The failure to implement meaningful changes becomes even more severe when we look at international examples. Not long after the start of the pandemic, France announced that it had decreased its prison population by close to 10,000 people, or 14 percent. And in March, Iran announced that it had temporarily freed 54,000 people from prison in an attempt to slow the virus.

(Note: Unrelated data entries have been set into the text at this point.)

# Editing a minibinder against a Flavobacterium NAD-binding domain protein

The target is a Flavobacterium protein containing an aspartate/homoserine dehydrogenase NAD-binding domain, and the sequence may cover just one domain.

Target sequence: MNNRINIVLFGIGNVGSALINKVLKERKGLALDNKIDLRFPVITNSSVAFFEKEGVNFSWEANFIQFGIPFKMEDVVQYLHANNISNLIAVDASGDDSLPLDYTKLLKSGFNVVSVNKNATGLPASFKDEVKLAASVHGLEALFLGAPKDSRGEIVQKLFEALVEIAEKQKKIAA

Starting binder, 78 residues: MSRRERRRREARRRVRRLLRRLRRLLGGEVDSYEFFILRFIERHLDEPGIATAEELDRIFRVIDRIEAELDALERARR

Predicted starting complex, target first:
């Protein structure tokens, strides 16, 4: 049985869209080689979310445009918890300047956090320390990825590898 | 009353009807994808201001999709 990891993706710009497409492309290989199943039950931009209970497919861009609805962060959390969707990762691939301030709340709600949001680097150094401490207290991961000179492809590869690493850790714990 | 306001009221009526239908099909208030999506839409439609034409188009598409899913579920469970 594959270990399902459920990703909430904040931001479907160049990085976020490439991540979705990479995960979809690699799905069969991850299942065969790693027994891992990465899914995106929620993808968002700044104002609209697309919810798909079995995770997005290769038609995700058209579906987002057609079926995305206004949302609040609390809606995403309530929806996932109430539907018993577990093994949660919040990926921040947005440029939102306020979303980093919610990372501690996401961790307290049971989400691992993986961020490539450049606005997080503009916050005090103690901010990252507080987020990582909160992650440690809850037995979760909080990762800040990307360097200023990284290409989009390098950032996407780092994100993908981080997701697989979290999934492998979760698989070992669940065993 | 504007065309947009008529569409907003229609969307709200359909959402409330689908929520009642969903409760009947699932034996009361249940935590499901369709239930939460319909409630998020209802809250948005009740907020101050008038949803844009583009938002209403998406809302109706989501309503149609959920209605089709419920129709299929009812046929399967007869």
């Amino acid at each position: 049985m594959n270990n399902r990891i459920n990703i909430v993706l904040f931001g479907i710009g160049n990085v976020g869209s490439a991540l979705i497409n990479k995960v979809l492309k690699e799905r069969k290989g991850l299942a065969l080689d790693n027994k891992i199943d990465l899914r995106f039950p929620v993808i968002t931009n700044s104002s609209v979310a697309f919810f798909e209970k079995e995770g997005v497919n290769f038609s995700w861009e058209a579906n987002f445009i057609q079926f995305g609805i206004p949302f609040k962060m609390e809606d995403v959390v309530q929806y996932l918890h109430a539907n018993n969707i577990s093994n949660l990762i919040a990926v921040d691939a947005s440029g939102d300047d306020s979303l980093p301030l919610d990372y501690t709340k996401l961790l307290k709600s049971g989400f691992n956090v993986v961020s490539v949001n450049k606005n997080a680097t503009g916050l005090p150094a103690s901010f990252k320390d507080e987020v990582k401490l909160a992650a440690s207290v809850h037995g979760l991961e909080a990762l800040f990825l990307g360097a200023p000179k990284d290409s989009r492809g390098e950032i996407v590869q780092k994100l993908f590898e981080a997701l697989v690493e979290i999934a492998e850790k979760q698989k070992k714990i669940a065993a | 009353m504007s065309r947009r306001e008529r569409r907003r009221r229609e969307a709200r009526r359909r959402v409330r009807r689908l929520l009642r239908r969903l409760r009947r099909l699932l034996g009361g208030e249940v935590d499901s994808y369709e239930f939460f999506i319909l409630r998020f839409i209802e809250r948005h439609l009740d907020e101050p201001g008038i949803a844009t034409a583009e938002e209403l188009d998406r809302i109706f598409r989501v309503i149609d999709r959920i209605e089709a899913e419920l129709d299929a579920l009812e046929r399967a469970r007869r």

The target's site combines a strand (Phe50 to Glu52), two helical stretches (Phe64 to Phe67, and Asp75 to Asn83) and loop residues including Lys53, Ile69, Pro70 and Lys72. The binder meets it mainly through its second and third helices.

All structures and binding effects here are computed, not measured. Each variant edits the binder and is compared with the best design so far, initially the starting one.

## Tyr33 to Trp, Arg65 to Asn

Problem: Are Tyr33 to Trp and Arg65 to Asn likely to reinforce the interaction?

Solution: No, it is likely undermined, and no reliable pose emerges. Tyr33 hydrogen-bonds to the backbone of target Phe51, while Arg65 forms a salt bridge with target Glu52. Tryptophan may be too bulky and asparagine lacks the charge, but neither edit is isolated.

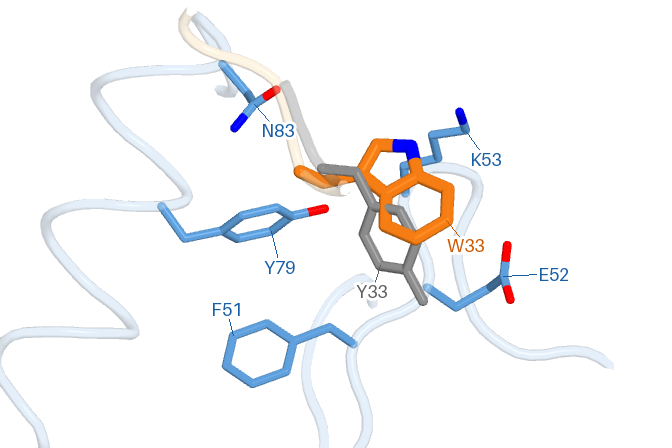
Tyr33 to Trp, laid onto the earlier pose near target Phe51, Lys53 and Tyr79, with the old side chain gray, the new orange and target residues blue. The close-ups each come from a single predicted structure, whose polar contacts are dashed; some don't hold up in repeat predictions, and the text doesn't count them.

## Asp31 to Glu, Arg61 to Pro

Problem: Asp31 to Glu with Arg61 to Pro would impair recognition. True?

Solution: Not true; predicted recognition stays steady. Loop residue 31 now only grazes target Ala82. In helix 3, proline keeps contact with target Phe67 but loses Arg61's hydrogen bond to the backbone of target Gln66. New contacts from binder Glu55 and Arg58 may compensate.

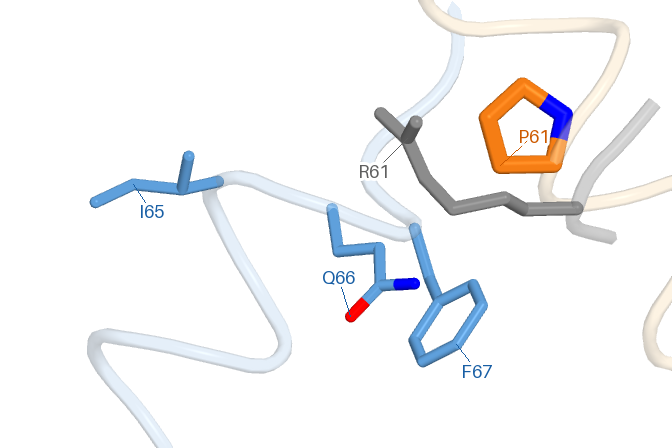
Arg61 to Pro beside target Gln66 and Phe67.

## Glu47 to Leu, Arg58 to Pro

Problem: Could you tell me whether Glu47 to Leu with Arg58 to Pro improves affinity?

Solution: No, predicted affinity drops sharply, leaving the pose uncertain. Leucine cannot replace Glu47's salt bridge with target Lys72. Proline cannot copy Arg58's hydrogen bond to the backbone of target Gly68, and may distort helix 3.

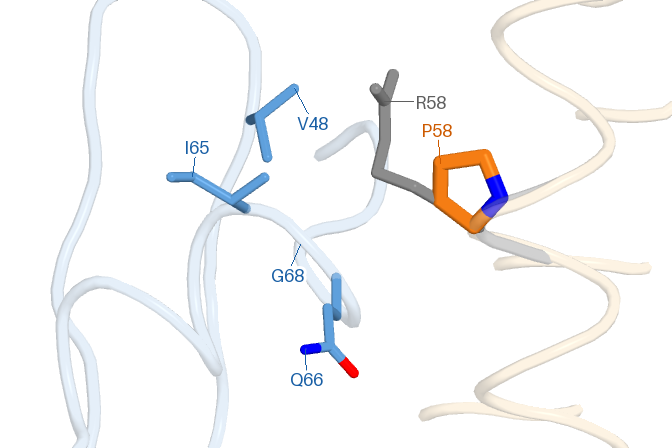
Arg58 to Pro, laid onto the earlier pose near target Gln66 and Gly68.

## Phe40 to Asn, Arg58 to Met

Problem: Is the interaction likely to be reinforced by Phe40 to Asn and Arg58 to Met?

Governors across the country should be taking the lead by granting clemency to those in our prison system who are elderly or suffer from serious medical conditions. Governors can also issue executive orders to offer additional merit time or credits to reduce prison sentences above and beyond “good-time” reductions. States can focus on increasing the parole rate of those who are eligible for release through parole, similar to how Michigan has attempted to decrease its state prison population by increasing the number of people paroled from state prisons by about 1,000 people per month. Lastly, and perhaps most importantly, state legislatures should pass legislation that would immediately get people out of prison. As of the end of the July, the only state that appears to have taken this step is New Jersey, whose legislature is close to approving a bill that would reduce the state’s prison population by close to 20 percent. Notably, this bill (with some exceptions), also extends to incarcerated individuals convicted of violent crimes.
Yet very few states are taking these steps to dramatically reduce their prison populations, and those that have, including California, have largely been slow to act. Additionally, while California’s plan to release 8,000 prisoners far surpasses what other states have promised, the releases would account for less than an 8 percent decrease of the entire state’s prison population. It is no surprise, then, that California received an F+ grade in the ACLU’s recent report on states’ responses to the pandemic with respect to criminal justice.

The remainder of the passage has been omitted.